• _What is required_
This exercise calls for every line of the data below with the string "finds" in it.
------------------------------------------------------------
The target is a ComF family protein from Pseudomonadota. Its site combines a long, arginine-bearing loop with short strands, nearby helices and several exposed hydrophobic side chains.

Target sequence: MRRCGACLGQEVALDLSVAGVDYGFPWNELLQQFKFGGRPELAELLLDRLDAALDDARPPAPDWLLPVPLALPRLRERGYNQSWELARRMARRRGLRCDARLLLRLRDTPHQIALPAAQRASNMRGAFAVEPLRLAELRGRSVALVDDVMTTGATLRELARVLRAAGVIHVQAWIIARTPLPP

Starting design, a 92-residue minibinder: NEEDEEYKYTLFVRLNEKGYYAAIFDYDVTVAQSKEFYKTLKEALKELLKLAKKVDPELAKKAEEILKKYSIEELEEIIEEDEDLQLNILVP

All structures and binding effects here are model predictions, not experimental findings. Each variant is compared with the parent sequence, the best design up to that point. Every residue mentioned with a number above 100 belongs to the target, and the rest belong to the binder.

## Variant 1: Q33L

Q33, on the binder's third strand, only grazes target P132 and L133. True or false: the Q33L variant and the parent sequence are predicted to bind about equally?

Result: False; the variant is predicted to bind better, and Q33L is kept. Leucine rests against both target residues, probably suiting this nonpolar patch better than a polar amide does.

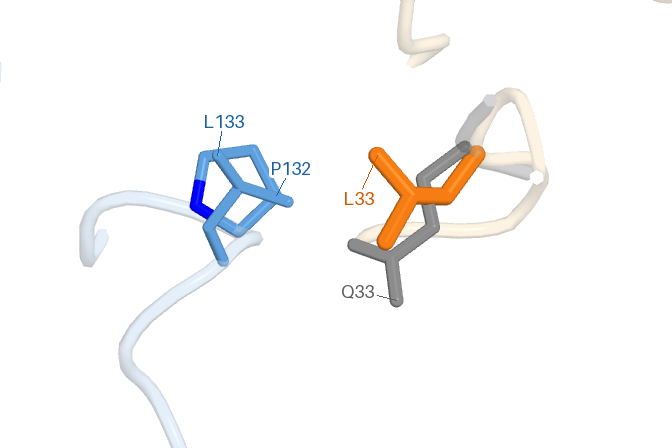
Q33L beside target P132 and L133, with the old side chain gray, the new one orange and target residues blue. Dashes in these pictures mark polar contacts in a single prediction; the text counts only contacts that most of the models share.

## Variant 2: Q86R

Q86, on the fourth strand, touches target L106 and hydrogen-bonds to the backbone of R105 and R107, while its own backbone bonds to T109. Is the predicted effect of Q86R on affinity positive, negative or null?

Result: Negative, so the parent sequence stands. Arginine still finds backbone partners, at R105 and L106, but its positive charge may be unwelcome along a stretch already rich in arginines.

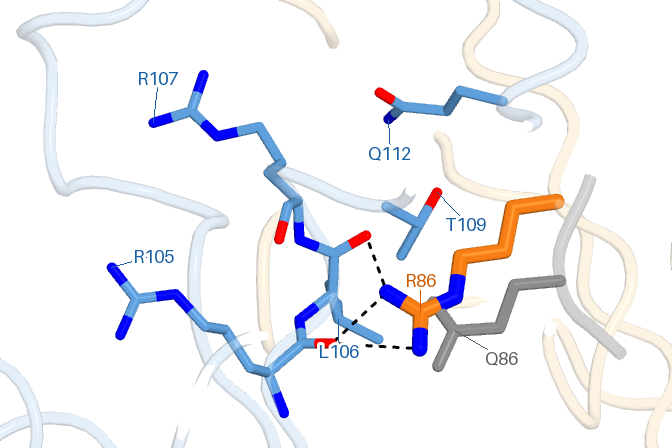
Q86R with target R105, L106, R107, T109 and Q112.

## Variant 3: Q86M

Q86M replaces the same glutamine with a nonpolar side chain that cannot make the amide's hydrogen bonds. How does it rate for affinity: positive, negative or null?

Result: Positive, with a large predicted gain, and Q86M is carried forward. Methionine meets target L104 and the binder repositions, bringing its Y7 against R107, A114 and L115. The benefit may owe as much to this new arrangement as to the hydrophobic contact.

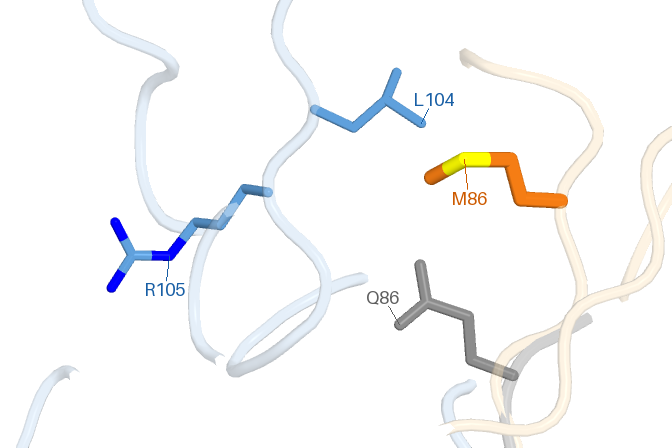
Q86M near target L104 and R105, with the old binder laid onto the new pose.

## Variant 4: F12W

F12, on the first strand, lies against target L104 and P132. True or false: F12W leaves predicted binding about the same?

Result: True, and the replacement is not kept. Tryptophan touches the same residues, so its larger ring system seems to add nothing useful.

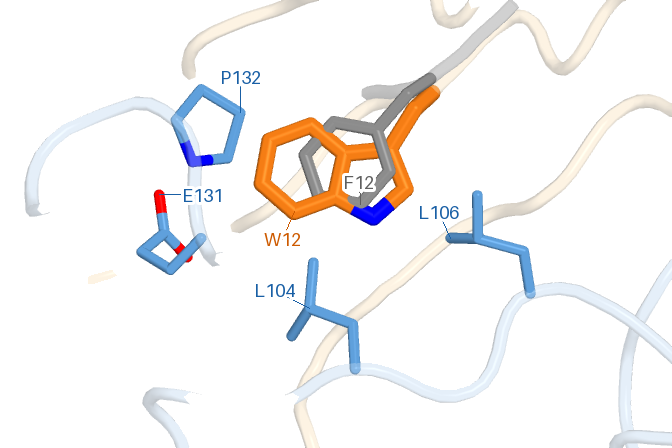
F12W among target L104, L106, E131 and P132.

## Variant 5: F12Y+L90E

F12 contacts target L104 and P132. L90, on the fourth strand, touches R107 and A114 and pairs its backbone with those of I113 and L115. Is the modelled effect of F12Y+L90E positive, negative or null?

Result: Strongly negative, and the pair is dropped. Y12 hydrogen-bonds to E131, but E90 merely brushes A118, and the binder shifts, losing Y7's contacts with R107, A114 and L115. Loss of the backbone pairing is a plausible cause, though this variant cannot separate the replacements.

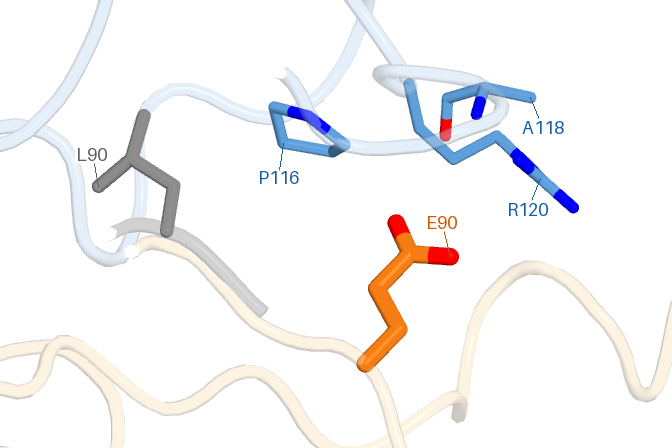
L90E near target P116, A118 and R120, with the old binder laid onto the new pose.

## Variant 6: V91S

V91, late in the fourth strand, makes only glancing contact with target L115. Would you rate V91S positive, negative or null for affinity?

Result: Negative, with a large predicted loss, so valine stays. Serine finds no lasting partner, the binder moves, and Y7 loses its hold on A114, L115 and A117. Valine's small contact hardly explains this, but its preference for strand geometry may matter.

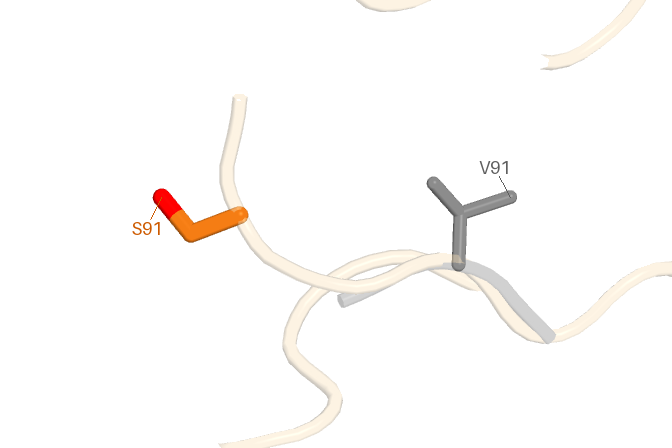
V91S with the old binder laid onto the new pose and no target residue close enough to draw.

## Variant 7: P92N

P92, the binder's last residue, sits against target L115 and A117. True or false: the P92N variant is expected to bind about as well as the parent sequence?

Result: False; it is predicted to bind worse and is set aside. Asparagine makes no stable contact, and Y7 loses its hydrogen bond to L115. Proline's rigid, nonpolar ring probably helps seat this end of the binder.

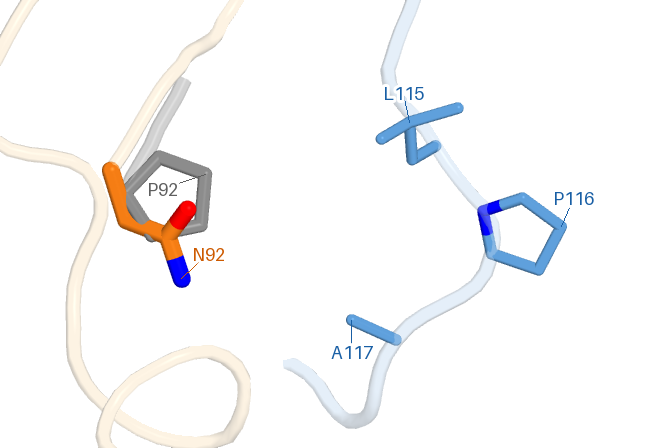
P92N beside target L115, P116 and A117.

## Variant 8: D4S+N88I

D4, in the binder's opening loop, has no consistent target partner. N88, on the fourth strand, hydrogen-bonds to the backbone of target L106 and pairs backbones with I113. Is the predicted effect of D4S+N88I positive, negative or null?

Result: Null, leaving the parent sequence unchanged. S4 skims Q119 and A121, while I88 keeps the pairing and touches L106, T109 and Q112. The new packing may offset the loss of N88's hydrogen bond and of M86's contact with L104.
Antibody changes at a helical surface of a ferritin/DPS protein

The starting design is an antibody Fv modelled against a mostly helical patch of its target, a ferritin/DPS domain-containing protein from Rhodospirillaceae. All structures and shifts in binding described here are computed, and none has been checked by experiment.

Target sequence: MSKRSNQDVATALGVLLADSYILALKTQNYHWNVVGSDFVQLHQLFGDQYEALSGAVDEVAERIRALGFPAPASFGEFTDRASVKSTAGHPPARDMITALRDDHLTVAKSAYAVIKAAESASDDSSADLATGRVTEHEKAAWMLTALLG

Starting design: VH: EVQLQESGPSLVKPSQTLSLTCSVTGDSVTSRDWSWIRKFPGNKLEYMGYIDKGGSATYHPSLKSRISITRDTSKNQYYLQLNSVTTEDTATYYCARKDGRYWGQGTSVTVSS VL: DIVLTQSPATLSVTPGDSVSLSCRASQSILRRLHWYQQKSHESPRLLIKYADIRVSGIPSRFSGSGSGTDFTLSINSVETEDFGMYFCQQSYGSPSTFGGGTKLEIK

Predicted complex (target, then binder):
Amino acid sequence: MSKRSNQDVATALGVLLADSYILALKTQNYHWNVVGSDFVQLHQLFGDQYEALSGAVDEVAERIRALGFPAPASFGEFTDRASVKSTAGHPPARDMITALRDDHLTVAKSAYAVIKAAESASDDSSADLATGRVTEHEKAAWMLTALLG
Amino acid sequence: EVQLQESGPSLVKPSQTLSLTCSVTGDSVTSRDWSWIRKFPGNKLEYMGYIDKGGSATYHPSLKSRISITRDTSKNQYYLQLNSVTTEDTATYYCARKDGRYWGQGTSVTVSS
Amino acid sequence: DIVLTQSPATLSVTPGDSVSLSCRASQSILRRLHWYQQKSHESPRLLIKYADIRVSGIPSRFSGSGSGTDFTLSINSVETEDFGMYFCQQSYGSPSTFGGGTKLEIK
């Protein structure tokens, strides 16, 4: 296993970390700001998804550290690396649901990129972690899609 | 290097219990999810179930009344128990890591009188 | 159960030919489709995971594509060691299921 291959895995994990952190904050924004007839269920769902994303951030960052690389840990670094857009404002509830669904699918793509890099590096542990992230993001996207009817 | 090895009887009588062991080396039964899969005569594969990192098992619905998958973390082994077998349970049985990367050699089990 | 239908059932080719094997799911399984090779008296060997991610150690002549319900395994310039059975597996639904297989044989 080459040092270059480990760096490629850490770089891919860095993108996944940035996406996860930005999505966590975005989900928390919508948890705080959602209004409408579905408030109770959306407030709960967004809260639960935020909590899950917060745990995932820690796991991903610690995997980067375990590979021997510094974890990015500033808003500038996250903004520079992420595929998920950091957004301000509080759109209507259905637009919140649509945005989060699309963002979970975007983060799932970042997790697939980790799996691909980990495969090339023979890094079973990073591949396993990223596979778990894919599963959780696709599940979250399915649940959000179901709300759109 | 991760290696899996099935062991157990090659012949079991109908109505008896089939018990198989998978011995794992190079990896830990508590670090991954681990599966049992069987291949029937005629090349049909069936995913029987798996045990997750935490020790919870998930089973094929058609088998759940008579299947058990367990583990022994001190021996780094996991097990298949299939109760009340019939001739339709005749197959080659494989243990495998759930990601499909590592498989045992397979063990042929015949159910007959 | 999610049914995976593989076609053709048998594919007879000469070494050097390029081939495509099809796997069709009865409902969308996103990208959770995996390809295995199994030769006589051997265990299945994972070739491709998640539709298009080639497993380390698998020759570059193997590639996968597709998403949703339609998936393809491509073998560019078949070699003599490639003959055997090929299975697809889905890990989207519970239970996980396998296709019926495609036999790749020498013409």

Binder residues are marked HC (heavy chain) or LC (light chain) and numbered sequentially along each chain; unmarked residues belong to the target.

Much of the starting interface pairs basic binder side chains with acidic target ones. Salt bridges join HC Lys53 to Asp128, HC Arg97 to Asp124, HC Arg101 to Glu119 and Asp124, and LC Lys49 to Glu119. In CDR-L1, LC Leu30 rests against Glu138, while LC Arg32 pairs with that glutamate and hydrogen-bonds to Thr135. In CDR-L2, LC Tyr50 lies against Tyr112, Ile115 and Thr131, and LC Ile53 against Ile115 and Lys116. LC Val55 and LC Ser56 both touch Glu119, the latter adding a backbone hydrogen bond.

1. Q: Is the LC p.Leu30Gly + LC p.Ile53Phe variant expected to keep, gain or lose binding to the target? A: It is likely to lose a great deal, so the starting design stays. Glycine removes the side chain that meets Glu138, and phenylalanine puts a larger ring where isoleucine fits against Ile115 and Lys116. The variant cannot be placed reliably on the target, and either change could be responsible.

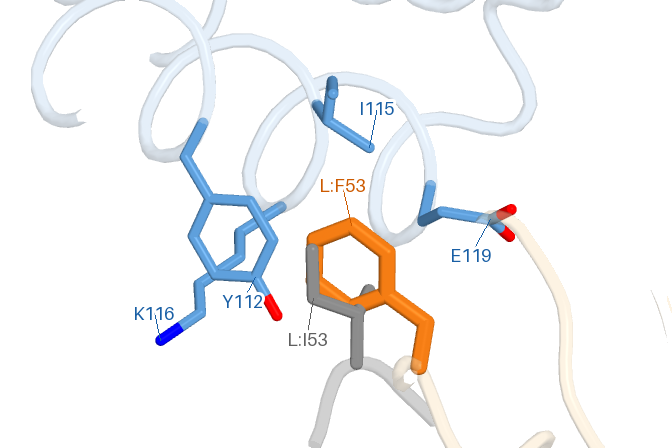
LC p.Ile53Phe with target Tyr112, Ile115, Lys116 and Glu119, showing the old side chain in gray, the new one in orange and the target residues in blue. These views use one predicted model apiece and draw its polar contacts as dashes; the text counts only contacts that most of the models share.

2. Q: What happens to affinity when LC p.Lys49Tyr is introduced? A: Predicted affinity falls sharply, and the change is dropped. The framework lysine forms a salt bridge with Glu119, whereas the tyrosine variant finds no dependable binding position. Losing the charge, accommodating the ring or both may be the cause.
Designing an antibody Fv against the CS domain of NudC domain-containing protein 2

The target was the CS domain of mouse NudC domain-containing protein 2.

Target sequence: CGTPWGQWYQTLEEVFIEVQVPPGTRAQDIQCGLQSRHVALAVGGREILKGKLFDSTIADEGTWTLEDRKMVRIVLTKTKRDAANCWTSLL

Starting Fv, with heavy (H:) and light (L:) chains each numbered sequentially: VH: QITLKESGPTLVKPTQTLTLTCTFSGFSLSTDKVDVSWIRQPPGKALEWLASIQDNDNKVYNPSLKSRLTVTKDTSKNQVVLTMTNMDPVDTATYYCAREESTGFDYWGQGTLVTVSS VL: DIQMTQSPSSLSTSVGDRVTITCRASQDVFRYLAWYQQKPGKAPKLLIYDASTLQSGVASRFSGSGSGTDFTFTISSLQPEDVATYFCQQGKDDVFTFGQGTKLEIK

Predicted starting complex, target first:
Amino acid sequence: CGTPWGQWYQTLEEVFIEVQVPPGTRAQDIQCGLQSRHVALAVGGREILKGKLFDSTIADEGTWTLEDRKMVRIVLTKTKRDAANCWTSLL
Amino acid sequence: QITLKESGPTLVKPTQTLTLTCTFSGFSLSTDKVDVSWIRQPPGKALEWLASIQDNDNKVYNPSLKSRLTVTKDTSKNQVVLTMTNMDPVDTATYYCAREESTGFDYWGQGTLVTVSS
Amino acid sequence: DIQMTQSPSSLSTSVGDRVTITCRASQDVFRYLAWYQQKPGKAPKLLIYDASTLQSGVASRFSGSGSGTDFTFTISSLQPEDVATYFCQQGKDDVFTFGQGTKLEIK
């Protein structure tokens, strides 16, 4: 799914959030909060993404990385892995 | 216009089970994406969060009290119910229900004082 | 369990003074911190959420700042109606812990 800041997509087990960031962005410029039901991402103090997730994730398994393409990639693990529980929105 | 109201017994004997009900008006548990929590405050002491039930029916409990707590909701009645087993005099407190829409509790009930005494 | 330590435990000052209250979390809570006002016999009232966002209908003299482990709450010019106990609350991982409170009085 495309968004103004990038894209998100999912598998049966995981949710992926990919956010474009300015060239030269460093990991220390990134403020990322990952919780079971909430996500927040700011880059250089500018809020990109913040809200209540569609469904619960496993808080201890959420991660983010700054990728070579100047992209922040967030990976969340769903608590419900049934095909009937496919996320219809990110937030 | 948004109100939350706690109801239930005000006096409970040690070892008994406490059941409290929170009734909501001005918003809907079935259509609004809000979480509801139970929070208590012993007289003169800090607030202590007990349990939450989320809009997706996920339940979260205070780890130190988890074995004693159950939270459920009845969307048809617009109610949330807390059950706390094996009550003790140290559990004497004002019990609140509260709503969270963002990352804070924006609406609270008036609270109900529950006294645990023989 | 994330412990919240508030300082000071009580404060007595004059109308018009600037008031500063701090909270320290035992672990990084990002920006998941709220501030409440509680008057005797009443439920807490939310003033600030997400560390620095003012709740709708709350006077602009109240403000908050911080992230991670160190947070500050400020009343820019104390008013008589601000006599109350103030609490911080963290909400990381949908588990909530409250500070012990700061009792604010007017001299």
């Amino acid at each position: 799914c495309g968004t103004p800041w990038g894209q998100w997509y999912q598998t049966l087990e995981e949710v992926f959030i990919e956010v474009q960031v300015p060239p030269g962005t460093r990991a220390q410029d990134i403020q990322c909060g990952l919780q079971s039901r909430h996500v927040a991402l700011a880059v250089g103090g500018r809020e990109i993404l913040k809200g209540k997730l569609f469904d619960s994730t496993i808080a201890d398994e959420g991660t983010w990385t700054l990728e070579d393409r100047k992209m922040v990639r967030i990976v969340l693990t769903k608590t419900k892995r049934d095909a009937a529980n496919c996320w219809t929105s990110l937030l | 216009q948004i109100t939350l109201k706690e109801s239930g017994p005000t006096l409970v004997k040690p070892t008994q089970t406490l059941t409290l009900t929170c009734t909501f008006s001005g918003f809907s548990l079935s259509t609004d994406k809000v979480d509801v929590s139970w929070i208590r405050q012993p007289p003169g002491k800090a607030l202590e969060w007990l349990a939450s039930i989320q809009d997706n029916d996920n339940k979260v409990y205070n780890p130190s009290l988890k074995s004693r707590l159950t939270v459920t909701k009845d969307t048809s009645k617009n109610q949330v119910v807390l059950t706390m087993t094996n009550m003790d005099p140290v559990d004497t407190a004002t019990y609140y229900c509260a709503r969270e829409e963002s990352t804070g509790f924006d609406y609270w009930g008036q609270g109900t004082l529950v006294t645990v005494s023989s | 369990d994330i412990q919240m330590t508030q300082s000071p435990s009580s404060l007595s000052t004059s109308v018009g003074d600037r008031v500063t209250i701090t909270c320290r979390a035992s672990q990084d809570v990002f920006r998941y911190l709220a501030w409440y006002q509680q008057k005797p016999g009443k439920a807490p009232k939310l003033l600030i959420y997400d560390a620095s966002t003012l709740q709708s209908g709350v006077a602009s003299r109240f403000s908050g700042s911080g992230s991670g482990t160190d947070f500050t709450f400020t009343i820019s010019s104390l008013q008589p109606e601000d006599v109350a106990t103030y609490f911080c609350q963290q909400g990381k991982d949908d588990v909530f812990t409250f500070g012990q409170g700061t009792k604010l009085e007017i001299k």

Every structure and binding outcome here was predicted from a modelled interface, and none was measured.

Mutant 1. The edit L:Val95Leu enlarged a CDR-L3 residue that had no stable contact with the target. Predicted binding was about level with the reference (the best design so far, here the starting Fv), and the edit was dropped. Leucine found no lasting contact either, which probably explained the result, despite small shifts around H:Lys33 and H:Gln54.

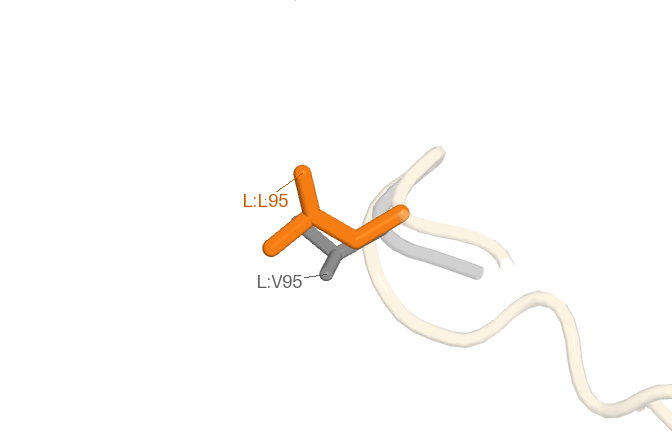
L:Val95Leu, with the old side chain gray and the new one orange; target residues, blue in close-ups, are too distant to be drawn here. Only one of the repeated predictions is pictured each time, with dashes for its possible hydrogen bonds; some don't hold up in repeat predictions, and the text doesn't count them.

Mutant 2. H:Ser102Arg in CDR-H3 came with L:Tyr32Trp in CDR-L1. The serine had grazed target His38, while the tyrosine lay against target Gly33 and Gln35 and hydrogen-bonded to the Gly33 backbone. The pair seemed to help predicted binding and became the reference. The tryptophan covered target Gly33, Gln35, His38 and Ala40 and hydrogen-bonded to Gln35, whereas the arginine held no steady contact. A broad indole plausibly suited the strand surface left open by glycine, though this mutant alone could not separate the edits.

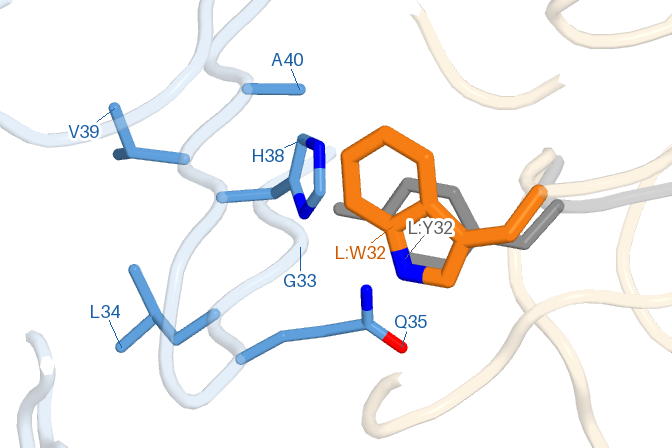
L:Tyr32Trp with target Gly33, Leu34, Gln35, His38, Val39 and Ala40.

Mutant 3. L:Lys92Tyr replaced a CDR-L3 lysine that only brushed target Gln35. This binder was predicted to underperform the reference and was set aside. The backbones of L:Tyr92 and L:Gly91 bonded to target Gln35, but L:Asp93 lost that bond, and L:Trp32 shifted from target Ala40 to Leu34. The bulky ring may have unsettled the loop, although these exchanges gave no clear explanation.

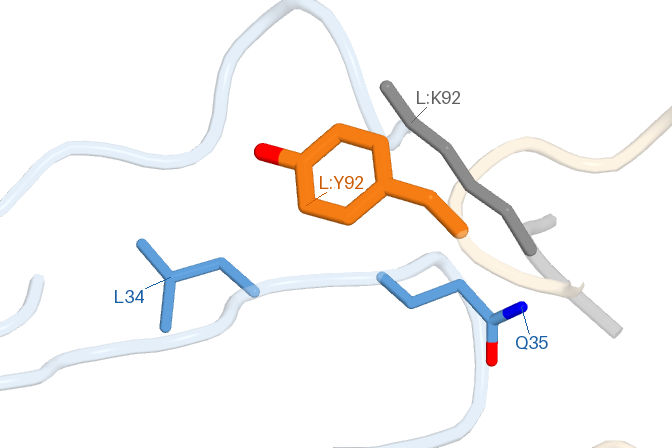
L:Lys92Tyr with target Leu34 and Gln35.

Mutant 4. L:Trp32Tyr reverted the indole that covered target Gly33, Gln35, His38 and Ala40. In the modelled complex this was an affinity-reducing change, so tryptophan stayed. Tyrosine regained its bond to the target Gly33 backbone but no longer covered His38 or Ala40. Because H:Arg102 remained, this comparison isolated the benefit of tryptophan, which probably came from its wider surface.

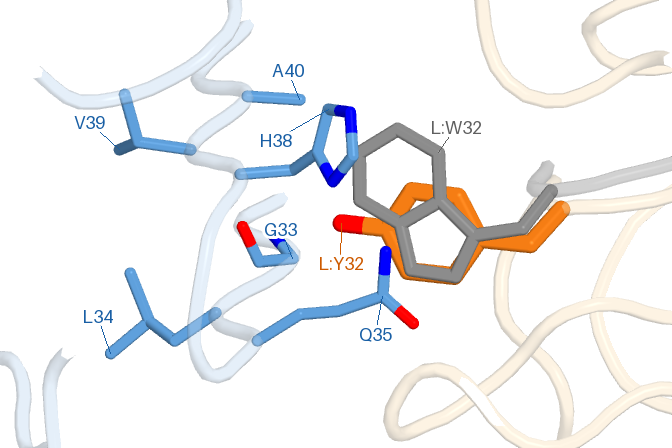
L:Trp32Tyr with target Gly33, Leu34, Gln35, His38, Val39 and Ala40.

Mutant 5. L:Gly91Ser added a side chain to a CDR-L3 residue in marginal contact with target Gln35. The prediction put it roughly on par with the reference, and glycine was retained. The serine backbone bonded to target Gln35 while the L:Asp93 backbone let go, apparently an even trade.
------------------------------------------------------------
• _Task result_
Result: Negative, so the parent sequence stands. Arginine still finds backbone partners, at R105 and L106, but its positive charge may be unwelcome along a stretch already rich in arginines.
Result: Negative, with a large predicted loss, so valine stays. Serine finds no lasting partner, the binder moves, and Y7 loses its hold on A114, L115 and A117. Valine's small contact hardly explains this, but its preference for strand geometry may matter.
2. Q: What happens to affinity when LC p.Lys49Tyr is introduced? A: Predicted affinity falls sharply, and the change is dropped. The framework lysine forms a salt bridge with Glu119, whereas the tyrosine variant finds no dependable binding position. Losing the charge, accommodating the ring or both may be the cause.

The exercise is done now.